Task:
From the data below, repeat exactly the lines from the line with "On the target, the" to the line with "Predicted affinity decreases", both included.

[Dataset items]
+---+

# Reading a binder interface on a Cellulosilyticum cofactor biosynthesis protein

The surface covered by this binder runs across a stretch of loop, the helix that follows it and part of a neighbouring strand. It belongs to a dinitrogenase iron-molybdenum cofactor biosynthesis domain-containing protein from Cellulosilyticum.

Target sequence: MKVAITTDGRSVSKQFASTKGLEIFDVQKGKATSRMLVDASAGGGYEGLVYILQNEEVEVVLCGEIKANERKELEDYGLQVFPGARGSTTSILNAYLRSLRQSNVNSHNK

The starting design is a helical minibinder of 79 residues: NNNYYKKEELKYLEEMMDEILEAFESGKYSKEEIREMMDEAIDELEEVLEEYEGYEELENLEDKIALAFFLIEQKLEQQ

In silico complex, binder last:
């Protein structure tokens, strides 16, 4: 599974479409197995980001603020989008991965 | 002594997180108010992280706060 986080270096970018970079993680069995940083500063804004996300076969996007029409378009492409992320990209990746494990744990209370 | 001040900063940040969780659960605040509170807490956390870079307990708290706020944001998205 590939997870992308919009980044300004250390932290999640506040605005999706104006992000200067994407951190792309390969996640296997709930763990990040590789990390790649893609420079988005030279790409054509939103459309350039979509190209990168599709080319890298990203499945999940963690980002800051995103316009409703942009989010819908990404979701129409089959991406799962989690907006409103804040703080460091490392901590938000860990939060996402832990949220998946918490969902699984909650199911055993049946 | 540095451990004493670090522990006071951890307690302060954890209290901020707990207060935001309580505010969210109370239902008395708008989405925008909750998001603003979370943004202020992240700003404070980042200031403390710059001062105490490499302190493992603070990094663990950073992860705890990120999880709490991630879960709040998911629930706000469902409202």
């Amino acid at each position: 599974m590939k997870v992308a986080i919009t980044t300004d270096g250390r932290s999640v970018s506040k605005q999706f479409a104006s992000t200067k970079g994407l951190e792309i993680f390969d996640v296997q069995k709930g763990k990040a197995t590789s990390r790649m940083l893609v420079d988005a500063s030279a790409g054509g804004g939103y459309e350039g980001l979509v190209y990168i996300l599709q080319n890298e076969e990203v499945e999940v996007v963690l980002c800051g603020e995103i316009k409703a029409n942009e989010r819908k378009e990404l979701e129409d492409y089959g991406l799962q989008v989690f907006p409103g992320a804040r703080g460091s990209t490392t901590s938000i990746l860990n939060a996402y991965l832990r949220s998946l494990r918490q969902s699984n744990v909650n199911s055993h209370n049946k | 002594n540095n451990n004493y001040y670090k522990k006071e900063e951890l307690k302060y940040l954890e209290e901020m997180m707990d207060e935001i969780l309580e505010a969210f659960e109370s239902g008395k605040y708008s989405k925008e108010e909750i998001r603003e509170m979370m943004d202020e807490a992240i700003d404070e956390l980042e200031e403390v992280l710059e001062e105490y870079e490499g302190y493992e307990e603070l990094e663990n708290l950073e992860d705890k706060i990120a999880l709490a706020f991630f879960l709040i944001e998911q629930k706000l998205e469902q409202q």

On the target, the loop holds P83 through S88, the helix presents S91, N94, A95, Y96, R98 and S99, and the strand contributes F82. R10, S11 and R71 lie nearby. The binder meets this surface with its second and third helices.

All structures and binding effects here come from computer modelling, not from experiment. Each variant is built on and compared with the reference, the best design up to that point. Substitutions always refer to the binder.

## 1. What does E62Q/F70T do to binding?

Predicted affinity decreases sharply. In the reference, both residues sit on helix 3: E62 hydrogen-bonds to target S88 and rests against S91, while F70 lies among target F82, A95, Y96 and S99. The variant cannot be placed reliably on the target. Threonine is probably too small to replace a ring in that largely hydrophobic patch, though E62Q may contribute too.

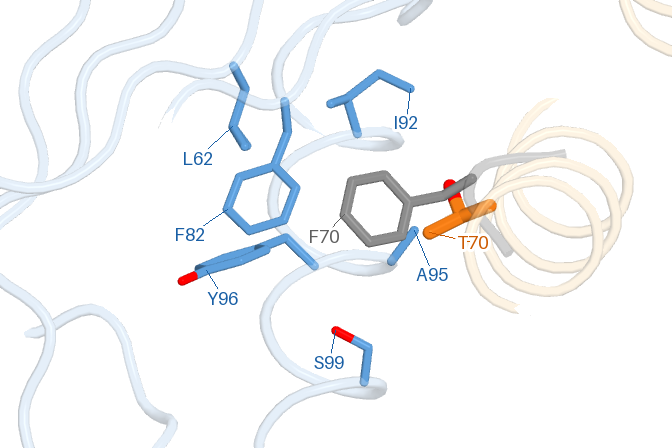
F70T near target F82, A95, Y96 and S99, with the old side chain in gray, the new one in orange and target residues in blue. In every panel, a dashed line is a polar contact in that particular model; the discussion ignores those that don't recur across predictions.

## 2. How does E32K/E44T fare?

+---+

Written solution:
On the target, the loop holds P83 through S88, the helix presents S91, N94, A95, Y96, R98 and S99, and the strand contributes F82. R10, S11 and R71 lie nearby. The binder meets this surface with its second and third helices.

All structures and binding effects here come from computer modelling, not from experiment. Each variant is built on and compared with the reference, the best design up to that point. Substitutions always refer to the binder.

## 1. What does E62Q/F70T do to binding?

Predicted affinity decreases sharply. In the reference, both residues sit on helix 3: E62 hydrogen-bonds to target S88 and rests against S91, while F70 lies among target F82, A95, Y96 and S99. The variant cannot be placed reliably on the target. Threonine is probably too small to replace a ring in that largely hydrophobic patch, though E62Q may contribute too.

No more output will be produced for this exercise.